Было в нем что-то донкихотское, проявлявшееся в бескомпромиссности мнений, которая тогда для многих выглядела наивной. Оруэлл не желал считаться с резонами политической тактики. Оттого конфликты с окружающими завязывались у него на каждом шагу. Он оказался неудобным собеседником, который заставлял додумывать до конца многое, о чем вообще не хотели думать, и бередил сознание, убаюканное легендами или доверчивостью к лозунгам — не так уж важно, каким именно. Сила Оруэлла как раз и была в том, что, презрев такое неудобство, он упрямо заводил речь о явлениях, которые предпочитали как бы не замечать. Это же свойство сулило Оруэллу нелегкую участь оратора, которого никто не хочет выслушать с должным вниманием, а тем более с сочувствием.

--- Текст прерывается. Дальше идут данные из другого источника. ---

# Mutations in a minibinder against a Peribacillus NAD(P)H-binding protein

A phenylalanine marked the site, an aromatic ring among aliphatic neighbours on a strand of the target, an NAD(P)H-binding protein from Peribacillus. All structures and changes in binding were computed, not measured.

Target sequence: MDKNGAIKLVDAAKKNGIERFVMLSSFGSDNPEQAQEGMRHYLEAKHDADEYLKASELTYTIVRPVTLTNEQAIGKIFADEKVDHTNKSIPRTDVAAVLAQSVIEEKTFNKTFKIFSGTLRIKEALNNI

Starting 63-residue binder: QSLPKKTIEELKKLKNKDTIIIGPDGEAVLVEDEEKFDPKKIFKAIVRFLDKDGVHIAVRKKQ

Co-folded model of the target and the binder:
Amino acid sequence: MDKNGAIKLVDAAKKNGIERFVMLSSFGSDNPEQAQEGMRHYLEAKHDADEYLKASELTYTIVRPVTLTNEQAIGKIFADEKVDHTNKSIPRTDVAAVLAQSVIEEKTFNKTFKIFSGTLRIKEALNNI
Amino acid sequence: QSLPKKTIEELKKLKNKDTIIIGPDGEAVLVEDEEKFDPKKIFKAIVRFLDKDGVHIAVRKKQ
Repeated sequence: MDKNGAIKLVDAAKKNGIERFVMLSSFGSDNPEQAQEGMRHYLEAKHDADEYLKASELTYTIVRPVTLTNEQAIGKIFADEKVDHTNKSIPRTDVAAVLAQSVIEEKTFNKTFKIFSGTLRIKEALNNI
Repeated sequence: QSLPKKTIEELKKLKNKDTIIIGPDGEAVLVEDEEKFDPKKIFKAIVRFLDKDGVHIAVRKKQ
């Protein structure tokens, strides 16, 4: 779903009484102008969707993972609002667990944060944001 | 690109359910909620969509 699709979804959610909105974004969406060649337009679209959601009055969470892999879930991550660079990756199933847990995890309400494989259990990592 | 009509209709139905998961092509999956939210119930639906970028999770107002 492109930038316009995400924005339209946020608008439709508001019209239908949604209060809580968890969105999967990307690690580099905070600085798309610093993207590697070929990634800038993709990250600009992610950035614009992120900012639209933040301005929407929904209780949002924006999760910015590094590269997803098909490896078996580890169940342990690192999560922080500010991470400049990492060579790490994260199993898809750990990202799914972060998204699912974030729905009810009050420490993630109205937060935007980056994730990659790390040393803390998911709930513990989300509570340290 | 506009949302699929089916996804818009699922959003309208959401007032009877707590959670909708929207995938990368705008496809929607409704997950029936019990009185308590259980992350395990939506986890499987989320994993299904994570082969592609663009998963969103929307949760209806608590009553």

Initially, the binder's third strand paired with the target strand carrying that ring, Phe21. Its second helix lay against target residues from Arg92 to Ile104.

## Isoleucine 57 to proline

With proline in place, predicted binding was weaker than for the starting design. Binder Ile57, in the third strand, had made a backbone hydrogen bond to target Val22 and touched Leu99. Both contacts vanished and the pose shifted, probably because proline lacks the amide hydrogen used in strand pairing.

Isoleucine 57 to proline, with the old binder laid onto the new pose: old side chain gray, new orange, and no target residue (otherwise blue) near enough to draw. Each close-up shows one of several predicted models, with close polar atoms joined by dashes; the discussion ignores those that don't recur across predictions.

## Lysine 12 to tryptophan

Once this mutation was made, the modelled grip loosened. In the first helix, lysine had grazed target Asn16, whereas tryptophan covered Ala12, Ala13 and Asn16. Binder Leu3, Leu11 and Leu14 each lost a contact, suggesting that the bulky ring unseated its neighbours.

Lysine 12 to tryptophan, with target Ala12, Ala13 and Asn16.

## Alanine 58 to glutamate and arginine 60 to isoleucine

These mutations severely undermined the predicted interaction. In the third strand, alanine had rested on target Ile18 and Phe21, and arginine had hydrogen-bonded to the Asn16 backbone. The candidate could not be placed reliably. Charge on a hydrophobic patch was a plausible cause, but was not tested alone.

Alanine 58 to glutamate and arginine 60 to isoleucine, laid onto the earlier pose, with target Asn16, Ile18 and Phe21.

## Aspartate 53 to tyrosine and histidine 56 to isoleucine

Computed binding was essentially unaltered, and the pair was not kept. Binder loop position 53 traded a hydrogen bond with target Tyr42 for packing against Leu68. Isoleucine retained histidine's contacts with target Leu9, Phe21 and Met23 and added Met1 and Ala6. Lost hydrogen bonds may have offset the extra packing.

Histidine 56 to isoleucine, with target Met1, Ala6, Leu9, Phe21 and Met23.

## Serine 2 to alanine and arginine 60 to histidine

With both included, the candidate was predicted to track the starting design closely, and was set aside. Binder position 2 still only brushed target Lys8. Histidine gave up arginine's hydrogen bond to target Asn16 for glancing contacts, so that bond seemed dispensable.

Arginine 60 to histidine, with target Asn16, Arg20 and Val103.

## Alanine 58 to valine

Консерваторов он не устраивал тем, что по-прежнему стойко верил в социалистический идеал, с ним одним связывая возможность гуманного будущего, когда исчезнут и диктатуры, и колониальный гнет, и общественная несправедливость. Разумеется, его воззрения оставались типичным «социализмом чувства», в теоретическом отношении слабым, а то и просто несостоятельным. Но в выношенности и искренности этих воззрений Оруэлл не дал повода усомниться никому.
Для либералов он был докучливым критиком и явным чужаком, поскольку не выносил их прекраснодушного пустословия. Очень характерна в этом отношении его полемика с Гербертом Уэллсом. Личность старой формации, Уэллс, подобно большинству своих единомышленников, не хотел осознать, как глубоко изменился мир в первые десятилетия XX века. Фашизм, политика геноцида, тоталитарное государство, массовая военная истерия — для него все это было лишь каким-то временным помрачением умов, неспособным, впрочем, серьезно воздействовать на законы прогресса, ведущего от вершины к вершине. Отдавая должное духовному влиянию Уэллса, в юности испытанному им самим, Оруэлл не мог, однако, принять этого олимпийского спокойствия перед лицом грозных опасностей, угрожающих человечеству. Контуры описанного в «1984» мира, где тоталитаризм всевластен, а человек без остатка подчинен безумной и лицемерной идеологии, открылись ему еще на исходе 30-х годов; близкое будущее подтвердило, насколько небеспочвенной была его тревога. Потом, когда был напечатан «1984», либералы не могли ему простить, что местом действия избрана не какая-нибудь полуварварская восточная страна, а Лондон, ставший столицей Океании — одной из трех сверхдержав, ведущих бесконечные войны за переделку границ.
Но особенно яростно спорил Оруэлл с теми, кто почитал себя марксистами или, во всяком случае, левыми. Причем этот спор выходил далеко за рамки частностей, потому что его предметом были такие категории, как свобода, право, демократия, логика истории и ее уроки для следующих поколений. Главное расхождение между Оруэллом и его противниками из левого лагеря заключалось в истолковании диалектики революции и смысла ее последующих метаморфоз. Отношение к тому, что на Западе тогда было принято называть «советским экспериментом», разделило Оруэлла и английских социалистов предвоенного, да и послевоенного, времени настолько принципиально, что ни о каком примирении не могло идти речи.